**Work request:** What is needed is an exact copy of every entry below, with the pictures left out.
--- The records Enclosed Below ---
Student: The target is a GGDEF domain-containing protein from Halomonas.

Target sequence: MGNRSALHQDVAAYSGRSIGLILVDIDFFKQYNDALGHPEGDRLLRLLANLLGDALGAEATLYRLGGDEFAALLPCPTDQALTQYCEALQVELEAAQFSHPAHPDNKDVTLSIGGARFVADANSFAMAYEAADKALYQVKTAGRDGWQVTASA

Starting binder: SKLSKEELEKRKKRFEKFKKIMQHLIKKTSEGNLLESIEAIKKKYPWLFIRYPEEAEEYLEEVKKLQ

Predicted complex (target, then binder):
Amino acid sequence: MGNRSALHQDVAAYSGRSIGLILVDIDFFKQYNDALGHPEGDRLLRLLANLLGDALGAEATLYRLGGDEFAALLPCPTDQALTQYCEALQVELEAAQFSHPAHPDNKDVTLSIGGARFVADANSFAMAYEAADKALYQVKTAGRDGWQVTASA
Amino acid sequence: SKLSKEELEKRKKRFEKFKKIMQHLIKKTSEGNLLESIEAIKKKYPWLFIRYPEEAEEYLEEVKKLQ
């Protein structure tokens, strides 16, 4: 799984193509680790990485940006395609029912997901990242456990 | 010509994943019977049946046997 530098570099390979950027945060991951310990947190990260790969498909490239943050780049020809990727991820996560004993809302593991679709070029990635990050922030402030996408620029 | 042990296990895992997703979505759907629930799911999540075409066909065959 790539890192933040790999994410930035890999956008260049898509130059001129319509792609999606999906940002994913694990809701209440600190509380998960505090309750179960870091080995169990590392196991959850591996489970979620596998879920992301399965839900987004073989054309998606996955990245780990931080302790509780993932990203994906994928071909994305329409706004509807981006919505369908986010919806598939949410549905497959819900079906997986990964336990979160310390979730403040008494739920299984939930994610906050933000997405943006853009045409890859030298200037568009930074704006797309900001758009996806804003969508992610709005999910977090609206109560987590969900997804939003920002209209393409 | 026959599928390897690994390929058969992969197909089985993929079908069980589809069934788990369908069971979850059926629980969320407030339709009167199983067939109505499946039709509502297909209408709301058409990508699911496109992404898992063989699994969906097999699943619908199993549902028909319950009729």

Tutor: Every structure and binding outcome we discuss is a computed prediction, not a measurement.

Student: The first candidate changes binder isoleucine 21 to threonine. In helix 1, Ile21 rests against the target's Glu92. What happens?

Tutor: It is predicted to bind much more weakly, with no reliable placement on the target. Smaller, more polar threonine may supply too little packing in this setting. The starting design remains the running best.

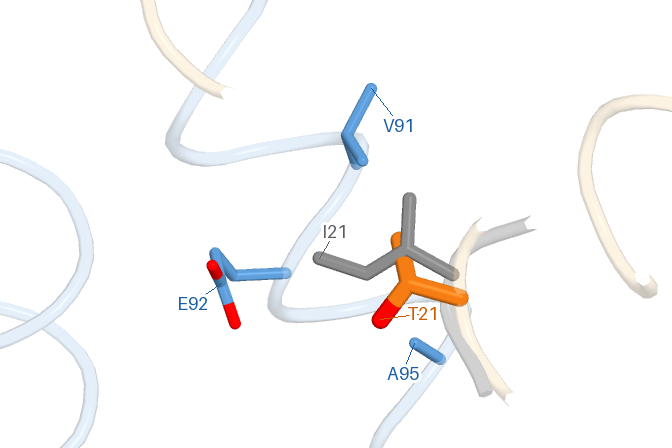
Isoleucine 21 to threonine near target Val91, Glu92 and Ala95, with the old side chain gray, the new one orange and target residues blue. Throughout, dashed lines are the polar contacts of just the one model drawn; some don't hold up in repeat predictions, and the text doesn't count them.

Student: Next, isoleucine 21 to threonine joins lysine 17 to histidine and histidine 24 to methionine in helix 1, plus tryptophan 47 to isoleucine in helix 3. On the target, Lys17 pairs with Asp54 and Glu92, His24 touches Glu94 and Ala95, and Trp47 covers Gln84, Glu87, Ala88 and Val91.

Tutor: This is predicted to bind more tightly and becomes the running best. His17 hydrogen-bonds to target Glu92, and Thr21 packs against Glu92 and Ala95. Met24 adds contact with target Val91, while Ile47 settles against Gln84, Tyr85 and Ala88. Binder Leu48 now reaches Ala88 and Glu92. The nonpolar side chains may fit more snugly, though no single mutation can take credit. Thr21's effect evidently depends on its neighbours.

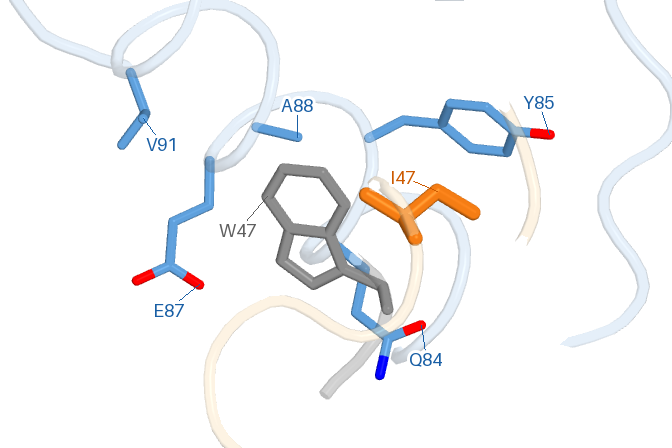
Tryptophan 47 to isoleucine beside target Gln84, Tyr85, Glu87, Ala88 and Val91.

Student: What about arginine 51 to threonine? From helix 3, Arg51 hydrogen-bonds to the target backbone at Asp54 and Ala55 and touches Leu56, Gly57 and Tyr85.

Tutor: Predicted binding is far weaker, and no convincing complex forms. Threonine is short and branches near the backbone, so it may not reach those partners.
--- End of Enclosed The records ---
**Solution:**
Student: The target is a GGDEF domain-containing protein from Halomonas.

Target sequence: MGNRSALHQDVAAYSGRSIGLILVDIDFFKQYNDALGHPEGDRLLRLLANLLGDALGAEATLYRLGGDEFAALLPCPTDQALTQYCEALQVELEAAQFSHPAHPDNKDVTLSIGGARFVADANSFAMAYEAADKALYQVKTAGRDGWQVTASA

Starting binder: SKLSKEELEKRKKRFEKFKKIMQHLIKKTSEGNLLESIEAIKKKYPWLFIRYPEEAEEYLEEVKKLQ

Predicted complex (target, then binder):
Amino acid sequence: MGNRSALHQDVAAYSGRSIGLILVDIDFFKQYNDALGHPEGDRLLRLLANLLGDALGAEATLYRLGGDEFAALLPCPTDQALTQYCEALQVELEAAQFSHPAHPDNKDVTLSIGGARFVADANSFAMAYEAADKALYQVKTAGRDGWQVTASA
Amino acid sequence: SKLSKEELEKRKKRFEKFKKIMQHLIKKTSEGNLLESIEAIKKKYPWLFIRYPEEAEEYLEEVKKLQ
């Protein structure tokens, strides 16, 4: 799984193509680790990485940006395609029912997901990242456990 | 010509994943019977049946046997 530098570099390979950027945060991951310990947190990260790969498909490239943050780049020809990727991820996560004993809302593991679709070029990635990050922030402030996408620029 | 042990296990895992997703979505759907629930799911999540075409066909065959 790539890192933040790999994410930035890999956008260049898509130059001129319509792609999606999906940002994913694990809701209440600190509380998960505090309750179960870091080995169990590392196991959850591996489970979620596998879920992301399965839900987004073989054309998606996955990245780990931080302790509780993932990203994906994928071909994305329409706004509807981006919505369908986010919806598939949410549905497959819900079906997986990964336990979160310390979730403040008494739920299984939930994610906050933000997405943006853009045409890859030298200037568009930074704006797309900001758009996806804003969508992610709005999910977090609206109560987590969900997804939003920002209209393409 | 026959599928390897690994390929058969992969197909089985993929079908069980589809069934788990369908069971979850059926629980969320407030339709009167199983067939109505499946039709509502297909209408709301058409990508699911496109992404898992063989699994969906097999699943619908199993549902028909319950009729």

Tutor: Every structure and binding outcome we discuss is a computed prediction, not a measurement.

Student: The first candidate changes binder isoleucine 21 to threonine. In helix 1, Ile21 rests against the target's Glu92. What happens?

Tutor: It is predicted to bind much more weakly, with no reliable placement on the target. Smaller, more polar threonine may supply too little packing in this setting. The starting design remains the running best.

Isoleucine 21 to threonine near target Val91, Glu92 and Ala95, with the old side chain gray, the new one orange and target residues blue. Throughout, dashed lines are the polar contacts of just the one model drawn; some don't hold up in repeat predictions, and the text doesn't count them.

Student: Next, isoleucine 21 to threonine joins lysine 17 to histidine and histidine 24 to methionine in helix 1, plus tryptophan 47 to isoleucine in helix 3. On the target, Lys17 pairs with Asp54 and Glu92, His24 touches Glu94 and Ala95, and Trp47 covers Gln84, Glu87, Ala88 and Val91.

Tutor: This is predicted to bind more tightly and becomes the running best. His17 hydrogen-bonds to target Glu92, and Thr21 packs against Glu92 and Ala95. Met24 adds contact with target Val91, while Ile47 settles against Gln84, Tyr85 and Ala88. Binder Leu48 now reaches Ala88 and Glu92. The nonpolar side chains may fit more snugly, though no single mutation can take credit. Thr21's effect evidently depends on its neighbours.

Tryptophan 47 to isoleucine beside target Gln84, Tyr85, Glu87, Ala88 and Val91.

Student: What about arginine 51 to threonine? From helix 3, Arg51 hydrogen-bonds to the target backbone at Asp54 and Ala55 and touches Leu56, Gly57 and Tyr85.

Tutor: Predicted binding is far weaker, and no convincing complex forms. Threonine is short and branches near the backbone, so it may not reach those partners.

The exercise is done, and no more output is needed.